The applicant tracking systems most employers use today were designed for a workforce that wrote standardized English resumes for standardized job descriptions. They optimize for one metric: application volume.
That model fails the people we serve. An Agricultural Supervisor from Kandahar with seven years of team leadership and inventory experience does not show up in a keyword search for "Warehouse Lead." A Tigrinya-speaking nurse aide does not show up in a search that assumes English-only resumes.
And measuring success at placement — instead of at the 90-day mark — hides the failure modes that actually determine whether a household stays out of poverty.
Astris HR Model: matching that understands real candidates and real jobs.

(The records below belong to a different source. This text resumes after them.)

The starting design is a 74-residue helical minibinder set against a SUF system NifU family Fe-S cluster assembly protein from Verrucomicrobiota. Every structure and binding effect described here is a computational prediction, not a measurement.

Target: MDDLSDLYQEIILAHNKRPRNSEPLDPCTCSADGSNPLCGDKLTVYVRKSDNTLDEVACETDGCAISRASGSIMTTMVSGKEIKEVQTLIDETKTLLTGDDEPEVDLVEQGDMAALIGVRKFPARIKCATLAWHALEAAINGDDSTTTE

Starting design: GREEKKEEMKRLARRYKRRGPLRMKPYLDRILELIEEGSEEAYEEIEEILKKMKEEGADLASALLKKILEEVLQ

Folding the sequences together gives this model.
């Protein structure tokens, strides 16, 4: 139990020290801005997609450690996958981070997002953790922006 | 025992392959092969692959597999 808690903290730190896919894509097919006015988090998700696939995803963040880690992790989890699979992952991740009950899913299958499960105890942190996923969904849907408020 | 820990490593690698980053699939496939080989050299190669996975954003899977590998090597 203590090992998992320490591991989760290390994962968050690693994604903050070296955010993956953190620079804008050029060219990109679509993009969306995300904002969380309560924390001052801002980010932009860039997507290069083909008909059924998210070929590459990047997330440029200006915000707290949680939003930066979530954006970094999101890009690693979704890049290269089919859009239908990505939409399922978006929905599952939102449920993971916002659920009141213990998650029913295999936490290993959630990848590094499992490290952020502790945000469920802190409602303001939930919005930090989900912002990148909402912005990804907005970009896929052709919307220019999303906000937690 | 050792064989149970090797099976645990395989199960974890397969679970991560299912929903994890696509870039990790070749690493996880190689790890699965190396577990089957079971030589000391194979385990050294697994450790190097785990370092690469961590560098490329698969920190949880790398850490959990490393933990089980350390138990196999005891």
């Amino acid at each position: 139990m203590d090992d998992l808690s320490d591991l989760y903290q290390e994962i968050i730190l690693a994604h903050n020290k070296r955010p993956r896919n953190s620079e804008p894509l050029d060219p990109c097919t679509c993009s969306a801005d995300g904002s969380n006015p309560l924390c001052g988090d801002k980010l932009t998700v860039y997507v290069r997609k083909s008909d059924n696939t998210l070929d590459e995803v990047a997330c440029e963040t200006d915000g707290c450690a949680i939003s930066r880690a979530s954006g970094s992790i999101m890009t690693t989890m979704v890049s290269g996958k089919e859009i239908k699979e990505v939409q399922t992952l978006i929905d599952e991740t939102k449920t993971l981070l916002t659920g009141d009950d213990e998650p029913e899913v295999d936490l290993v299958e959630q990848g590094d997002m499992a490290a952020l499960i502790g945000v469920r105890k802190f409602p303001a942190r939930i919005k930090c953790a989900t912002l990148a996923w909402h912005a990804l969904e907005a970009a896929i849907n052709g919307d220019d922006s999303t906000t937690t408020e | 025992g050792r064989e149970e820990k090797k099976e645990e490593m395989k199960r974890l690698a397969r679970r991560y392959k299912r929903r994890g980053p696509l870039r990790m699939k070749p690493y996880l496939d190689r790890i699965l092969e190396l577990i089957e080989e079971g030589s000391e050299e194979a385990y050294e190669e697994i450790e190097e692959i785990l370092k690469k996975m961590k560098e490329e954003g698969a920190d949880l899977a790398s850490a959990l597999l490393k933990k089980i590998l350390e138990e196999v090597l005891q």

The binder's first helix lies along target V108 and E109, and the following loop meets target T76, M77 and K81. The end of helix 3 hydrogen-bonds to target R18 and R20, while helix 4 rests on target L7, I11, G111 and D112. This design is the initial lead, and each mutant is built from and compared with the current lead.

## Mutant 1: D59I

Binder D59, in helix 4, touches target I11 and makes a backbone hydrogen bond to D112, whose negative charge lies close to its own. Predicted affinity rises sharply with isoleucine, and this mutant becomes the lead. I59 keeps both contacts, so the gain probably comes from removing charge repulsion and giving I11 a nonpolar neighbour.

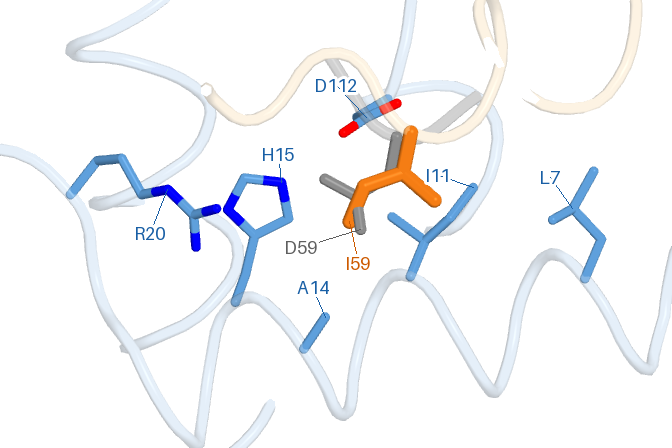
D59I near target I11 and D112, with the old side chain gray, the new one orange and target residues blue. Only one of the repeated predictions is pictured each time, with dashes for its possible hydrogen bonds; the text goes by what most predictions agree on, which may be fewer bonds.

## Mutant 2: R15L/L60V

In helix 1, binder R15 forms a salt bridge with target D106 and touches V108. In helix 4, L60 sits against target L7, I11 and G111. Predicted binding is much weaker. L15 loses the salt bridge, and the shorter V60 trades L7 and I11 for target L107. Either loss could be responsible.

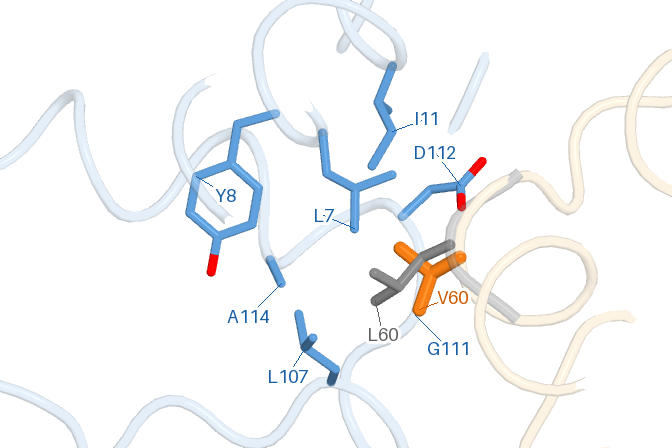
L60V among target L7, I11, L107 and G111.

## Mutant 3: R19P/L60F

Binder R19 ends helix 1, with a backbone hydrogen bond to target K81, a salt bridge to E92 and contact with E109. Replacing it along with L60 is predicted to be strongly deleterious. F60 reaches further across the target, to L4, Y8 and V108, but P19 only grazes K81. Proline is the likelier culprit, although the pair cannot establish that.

Astris HR Model is our proprietary workforce intelligence model. It reads resumes in 35+ languages, preserves foreign credentials, detects transferable skills through a curated knowledge graph, and scores each candidate-job pair across seven independent dimensions.
Every match comes with a retention forecast and a plain-language rationale. Every match's quality gets rated. The model learns from every real placement on the platform — and the things it learns aren't trapped in a proprietary black box. Caseworkers, candidates, and employers all see the same evidence.
This is the platform we wanted to exist. We're building it because it didn't.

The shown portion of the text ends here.